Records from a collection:
====

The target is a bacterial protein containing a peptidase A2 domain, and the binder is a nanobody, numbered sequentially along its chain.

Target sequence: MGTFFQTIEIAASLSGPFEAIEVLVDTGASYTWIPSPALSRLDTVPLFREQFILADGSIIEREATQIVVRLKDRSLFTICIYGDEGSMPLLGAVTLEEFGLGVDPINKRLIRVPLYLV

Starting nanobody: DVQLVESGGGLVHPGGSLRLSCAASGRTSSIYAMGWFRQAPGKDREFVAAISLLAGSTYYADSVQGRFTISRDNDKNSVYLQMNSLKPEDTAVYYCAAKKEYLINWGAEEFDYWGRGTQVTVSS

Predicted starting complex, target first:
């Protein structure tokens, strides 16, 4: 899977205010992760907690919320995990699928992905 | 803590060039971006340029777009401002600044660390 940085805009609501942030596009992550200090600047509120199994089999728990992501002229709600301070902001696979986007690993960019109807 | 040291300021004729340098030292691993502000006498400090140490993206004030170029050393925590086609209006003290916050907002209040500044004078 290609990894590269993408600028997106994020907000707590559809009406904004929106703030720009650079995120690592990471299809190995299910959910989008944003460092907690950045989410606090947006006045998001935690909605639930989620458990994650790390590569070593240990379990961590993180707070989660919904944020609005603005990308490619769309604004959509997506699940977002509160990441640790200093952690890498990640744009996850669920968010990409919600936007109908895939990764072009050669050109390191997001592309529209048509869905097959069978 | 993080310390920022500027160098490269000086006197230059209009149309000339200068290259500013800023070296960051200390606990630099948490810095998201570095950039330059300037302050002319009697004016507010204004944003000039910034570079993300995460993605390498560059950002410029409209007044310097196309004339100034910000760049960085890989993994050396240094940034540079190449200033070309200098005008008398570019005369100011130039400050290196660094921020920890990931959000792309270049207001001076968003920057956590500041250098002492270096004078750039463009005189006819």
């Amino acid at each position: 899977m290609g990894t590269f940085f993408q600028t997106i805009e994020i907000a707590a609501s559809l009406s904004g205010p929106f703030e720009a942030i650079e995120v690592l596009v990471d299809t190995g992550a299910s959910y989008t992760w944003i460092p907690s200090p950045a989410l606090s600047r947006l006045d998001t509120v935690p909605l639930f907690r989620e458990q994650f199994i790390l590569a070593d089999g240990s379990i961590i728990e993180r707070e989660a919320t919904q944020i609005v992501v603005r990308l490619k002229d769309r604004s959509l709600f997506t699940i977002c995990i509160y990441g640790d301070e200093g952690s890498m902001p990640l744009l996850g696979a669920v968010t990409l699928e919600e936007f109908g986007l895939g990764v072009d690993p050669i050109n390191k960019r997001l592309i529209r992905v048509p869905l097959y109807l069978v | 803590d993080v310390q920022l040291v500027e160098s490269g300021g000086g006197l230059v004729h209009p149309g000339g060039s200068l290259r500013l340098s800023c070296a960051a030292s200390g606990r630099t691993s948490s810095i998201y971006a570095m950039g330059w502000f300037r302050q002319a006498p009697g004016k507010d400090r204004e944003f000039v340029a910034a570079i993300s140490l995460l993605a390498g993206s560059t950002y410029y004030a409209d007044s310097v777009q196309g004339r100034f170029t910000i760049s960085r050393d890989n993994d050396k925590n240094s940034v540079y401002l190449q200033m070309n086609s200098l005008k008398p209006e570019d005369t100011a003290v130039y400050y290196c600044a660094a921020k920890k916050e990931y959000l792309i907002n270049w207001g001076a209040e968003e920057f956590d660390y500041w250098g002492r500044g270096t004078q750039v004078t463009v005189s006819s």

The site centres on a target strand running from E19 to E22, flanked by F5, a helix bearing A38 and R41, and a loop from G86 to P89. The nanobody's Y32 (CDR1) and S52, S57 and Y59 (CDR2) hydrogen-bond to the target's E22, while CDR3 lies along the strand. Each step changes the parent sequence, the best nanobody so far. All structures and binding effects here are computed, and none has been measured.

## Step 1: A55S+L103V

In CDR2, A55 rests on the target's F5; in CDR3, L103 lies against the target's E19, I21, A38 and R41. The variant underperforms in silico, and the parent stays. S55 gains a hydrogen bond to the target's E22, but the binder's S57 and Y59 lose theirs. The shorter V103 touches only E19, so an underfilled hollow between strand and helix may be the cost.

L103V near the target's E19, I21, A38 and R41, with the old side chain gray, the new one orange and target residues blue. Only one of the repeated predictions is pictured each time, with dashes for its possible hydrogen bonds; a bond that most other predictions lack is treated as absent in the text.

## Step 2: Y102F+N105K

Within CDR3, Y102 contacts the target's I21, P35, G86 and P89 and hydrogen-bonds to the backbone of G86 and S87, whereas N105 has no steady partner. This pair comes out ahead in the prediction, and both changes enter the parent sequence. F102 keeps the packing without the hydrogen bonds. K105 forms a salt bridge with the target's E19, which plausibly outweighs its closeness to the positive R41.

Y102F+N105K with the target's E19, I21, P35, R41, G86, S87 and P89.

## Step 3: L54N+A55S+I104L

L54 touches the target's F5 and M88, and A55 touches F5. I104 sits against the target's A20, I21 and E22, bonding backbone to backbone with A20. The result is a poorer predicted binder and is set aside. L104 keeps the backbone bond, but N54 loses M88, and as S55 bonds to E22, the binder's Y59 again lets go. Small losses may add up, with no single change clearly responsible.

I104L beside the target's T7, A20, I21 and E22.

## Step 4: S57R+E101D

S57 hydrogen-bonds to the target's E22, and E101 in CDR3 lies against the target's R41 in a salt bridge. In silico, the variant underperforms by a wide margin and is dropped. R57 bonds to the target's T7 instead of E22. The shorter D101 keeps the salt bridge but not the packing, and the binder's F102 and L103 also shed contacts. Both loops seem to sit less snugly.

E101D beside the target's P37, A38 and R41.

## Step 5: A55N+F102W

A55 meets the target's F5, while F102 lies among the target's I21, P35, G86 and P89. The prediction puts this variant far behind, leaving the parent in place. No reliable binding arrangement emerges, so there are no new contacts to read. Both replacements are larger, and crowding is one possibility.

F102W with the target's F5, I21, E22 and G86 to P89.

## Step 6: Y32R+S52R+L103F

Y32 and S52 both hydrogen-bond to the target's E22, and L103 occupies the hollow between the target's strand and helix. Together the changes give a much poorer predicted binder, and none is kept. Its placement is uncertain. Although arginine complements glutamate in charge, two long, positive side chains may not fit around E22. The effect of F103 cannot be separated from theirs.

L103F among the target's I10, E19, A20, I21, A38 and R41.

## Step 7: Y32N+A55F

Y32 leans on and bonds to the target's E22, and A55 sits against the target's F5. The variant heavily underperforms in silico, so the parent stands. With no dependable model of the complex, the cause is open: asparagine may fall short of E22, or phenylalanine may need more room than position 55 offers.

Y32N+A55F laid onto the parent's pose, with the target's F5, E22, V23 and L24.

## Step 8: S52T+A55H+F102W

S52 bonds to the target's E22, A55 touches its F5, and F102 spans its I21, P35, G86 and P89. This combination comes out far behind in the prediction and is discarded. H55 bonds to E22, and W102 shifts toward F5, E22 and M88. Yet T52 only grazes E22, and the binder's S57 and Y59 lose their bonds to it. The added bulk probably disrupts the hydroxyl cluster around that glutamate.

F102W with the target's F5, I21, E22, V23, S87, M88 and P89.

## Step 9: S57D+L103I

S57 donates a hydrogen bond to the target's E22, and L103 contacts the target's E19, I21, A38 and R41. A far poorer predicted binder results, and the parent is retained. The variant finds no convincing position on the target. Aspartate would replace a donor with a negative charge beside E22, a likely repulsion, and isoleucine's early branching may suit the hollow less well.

====

## Problem description
Read the data above and count the lines that include "along". Answer only with the count.

## Response box
2